»»

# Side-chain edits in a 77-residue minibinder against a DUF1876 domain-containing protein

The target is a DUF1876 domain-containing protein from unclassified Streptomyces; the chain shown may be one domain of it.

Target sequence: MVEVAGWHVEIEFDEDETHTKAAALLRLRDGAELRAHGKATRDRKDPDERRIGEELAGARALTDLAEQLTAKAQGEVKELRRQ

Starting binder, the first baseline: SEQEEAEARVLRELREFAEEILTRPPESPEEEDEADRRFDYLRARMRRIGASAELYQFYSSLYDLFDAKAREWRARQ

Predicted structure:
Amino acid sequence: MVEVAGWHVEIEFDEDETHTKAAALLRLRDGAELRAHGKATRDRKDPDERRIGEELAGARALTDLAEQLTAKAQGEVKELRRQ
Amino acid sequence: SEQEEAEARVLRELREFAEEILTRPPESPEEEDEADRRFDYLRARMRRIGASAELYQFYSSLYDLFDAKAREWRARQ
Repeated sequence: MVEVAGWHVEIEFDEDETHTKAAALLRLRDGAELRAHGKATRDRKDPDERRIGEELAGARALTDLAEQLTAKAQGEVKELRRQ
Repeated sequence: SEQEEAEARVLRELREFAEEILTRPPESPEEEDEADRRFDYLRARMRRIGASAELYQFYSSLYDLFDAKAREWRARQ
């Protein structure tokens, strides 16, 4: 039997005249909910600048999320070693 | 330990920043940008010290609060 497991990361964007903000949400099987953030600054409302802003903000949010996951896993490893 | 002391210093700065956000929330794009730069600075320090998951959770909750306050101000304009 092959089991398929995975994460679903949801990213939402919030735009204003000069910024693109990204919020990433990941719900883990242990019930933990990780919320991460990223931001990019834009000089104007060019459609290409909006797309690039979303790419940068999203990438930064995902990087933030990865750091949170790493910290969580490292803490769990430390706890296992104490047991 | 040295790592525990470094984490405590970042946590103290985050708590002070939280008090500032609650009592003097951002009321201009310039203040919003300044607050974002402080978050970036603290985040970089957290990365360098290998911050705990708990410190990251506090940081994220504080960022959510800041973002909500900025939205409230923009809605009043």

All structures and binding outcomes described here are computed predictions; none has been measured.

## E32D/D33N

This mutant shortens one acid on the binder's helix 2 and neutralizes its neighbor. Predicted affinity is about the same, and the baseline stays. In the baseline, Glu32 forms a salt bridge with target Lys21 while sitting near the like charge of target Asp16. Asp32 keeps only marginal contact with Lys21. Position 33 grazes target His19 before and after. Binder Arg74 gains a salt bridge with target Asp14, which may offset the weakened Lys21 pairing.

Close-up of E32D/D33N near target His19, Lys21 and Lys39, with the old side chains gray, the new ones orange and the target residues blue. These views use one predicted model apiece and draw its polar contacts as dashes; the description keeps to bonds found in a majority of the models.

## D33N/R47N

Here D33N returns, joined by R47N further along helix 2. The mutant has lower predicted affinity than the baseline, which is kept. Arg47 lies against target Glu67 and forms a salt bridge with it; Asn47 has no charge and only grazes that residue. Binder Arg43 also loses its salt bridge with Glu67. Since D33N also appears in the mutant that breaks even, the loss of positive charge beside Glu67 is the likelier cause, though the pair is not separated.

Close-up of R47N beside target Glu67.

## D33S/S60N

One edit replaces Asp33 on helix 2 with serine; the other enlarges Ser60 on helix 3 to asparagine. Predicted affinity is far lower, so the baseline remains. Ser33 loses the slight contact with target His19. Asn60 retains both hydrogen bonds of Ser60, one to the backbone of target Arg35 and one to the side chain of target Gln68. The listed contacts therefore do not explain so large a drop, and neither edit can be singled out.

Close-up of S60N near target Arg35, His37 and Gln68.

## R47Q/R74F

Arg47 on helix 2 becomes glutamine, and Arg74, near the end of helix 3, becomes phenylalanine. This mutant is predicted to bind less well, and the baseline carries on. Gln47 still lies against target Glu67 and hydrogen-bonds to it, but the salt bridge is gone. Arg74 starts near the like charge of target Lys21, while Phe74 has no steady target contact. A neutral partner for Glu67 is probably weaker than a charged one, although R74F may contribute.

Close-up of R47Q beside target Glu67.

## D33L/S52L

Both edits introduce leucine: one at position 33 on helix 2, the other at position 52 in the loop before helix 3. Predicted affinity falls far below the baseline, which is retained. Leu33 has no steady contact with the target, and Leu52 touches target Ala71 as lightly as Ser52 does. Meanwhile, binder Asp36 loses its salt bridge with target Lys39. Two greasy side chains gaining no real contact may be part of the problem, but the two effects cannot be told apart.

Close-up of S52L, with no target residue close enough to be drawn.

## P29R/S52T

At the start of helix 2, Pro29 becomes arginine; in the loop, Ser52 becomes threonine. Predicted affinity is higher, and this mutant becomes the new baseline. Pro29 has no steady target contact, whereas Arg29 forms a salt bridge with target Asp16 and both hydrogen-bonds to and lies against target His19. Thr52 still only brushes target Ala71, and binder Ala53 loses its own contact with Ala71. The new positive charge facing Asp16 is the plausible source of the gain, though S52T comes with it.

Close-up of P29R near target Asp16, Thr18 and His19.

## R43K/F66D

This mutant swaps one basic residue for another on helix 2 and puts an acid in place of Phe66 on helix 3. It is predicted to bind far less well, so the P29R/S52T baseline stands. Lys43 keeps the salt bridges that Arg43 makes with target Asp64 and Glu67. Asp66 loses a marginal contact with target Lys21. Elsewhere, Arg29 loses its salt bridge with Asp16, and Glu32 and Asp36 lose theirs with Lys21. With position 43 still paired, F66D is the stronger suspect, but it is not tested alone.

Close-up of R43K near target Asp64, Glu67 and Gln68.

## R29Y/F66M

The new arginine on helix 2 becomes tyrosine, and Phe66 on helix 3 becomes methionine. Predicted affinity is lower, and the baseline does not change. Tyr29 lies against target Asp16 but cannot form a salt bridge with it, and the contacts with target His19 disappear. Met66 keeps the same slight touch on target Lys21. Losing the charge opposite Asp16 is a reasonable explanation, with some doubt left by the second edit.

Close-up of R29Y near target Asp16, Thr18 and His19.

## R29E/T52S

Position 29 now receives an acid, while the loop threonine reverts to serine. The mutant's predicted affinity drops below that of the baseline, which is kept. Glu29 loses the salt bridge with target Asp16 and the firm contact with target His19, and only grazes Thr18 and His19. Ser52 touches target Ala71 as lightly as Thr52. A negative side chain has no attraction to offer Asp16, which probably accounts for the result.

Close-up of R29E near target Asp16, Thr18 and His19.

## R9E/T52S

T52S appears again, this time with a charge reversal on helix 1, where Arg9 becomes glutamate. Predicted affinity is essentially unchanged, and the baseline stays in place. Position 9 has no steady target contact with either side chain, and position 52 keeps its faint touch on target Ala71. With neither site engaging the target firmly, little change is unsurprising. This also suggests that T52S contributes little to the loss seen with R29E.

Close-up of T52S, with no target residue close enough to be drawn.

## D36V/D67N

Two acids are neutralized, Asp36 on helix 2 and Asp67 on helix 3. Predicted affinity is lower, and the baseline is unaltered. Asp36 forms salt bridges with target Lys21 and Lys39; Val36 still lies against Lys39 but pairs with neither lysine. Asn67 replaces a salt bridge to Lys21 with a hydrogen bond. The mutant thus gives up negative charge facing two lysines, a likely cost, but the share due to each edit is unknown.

««
»»

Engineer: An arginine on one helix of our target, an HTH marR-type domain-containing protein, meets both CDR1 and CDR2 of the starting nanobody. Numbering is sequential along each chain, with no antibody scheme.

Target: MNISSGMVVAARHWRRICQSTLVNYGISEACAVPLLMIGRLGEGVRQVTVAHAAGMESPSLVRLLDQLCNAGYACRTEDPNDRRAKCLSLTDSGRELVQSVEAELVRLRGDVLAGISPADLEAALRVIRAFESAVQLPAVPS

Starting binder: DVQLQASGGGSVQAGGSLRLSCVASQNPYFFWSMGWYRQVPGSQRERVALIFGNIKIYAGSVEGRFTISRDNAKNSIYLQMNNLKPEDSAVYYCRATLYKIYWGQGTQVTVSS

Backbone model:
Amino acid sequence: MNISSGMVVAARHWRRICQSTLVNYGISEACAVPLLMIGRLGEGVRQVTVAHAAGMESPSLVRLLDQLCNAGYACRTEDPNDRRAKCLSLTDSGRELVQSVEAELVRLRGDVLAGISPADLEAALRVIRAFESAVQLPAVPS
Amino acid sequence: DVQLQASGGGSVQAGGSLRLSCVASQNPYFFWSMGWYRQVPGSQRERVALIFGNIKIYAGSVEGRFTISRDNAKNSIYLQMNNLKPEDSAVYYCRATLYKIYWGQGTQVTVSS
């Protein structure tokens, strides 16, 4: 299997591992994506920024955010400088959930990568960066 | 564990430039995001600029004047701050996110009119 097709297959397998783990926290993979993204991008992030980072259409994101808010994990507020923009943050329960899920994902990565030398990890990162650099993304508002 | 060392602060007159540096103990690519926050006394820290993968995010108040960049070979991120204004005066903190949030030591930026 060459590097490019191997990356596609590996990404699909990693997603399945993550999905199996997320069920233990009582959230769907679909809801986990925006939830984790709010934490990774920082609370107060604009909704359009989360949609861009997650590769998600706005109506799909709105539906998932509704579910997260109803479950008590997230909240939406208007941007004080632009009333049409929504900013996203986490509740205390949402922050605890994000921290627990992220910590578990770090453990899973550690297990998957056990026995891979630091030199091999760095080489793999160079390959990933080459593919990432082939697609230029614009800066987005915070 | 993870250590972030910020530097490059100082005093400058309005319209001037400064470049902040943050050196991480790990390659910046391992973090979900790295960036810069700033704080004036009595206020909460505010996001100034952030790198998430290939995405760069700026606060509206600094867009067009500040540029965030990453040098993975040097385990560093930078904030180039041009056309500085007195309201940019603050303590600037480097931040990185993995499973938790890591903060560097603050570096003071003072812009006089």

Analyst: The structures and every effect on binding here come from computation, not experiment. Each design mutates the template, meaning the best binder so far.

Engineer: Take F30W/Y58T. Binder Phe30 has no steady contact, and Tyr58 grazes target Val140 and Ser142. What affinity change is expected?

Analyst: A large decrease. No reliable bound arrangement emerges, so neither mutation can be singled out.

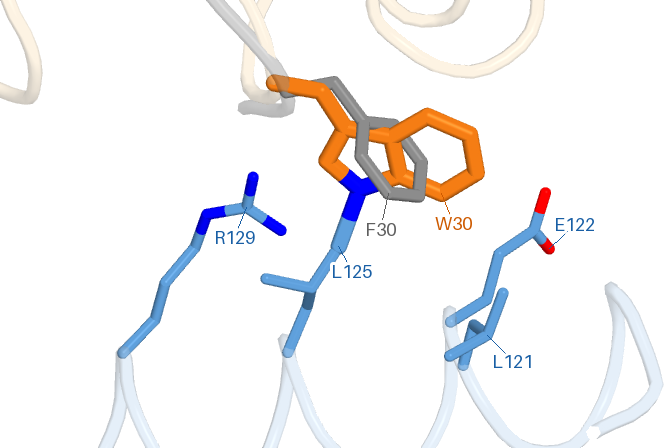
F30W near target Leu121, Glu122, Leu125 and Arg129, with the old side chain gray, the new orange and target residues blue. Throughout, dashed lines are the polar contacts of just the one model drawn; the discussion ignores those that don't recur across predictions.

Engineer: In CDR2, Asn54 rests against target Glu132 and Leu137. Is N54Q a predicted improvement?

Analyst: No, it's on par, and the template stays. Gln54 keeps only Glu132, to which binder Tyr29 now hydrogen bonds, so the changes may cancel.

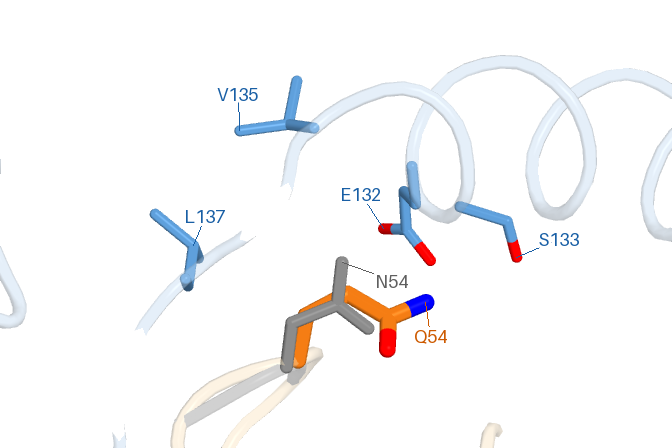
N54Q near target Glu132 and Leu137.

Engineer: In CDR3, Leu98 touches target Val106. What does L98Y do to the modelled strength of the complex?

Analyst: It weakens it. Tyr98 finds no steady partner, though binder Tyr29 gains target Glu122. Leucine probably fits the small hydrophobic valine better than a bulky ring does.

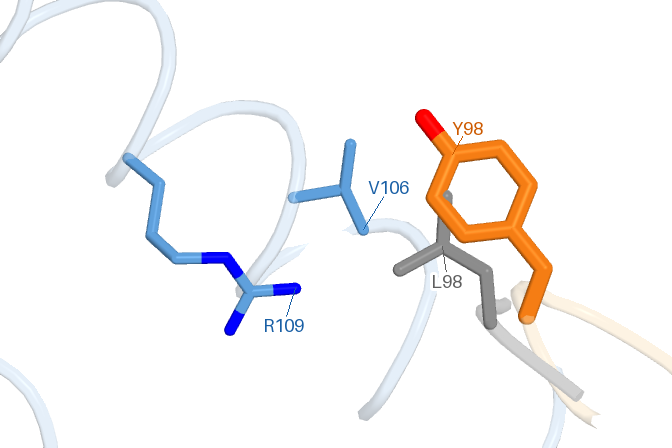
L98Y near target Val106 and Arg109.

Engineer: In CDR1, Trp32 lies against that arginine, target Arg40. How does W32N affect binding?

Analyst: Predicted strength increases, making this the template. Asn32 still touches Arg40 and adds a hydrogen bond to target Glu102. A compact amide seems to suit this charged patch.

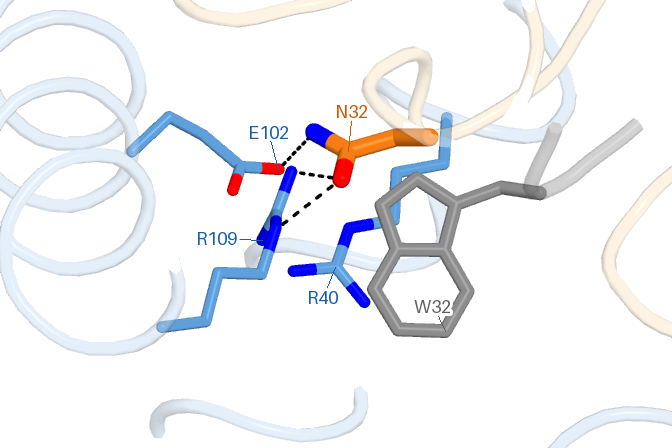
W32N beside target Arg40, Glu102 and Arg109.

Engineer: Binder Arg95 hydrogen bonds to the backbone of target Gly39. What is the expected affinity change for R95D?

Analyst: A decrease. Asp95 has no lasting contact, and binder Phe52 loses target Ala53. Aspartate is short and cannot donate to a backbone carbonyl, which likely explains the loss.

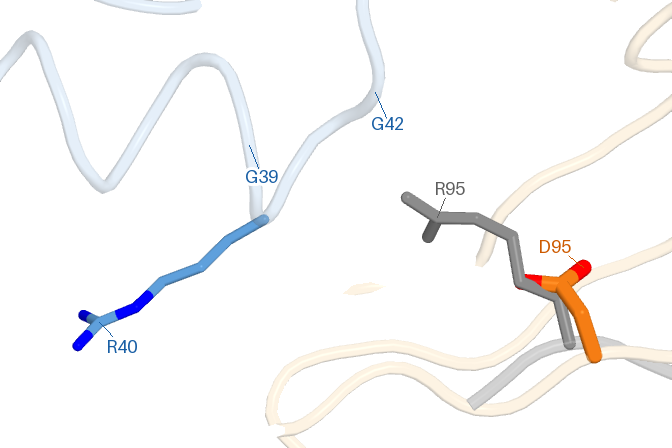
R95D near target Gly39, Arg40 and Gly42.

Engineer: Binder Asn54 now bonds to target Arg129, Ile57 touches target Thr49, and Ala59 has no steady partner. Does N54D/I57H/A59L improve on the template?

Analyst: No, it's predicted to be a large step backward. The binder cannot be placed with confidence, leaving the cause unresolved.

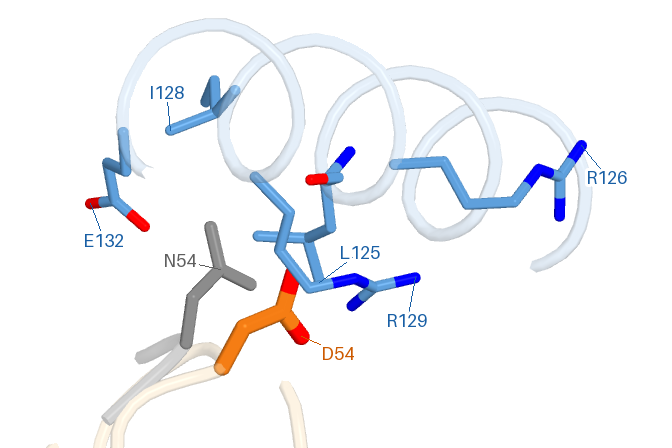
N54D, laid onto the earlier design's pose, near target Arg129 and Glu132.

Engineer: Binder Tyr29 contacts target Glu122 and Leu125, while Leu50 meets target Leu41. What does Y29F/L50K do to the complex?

««

- Brief
Go through the records and count the lines that include "Repeated", then give only that number.

- Response
2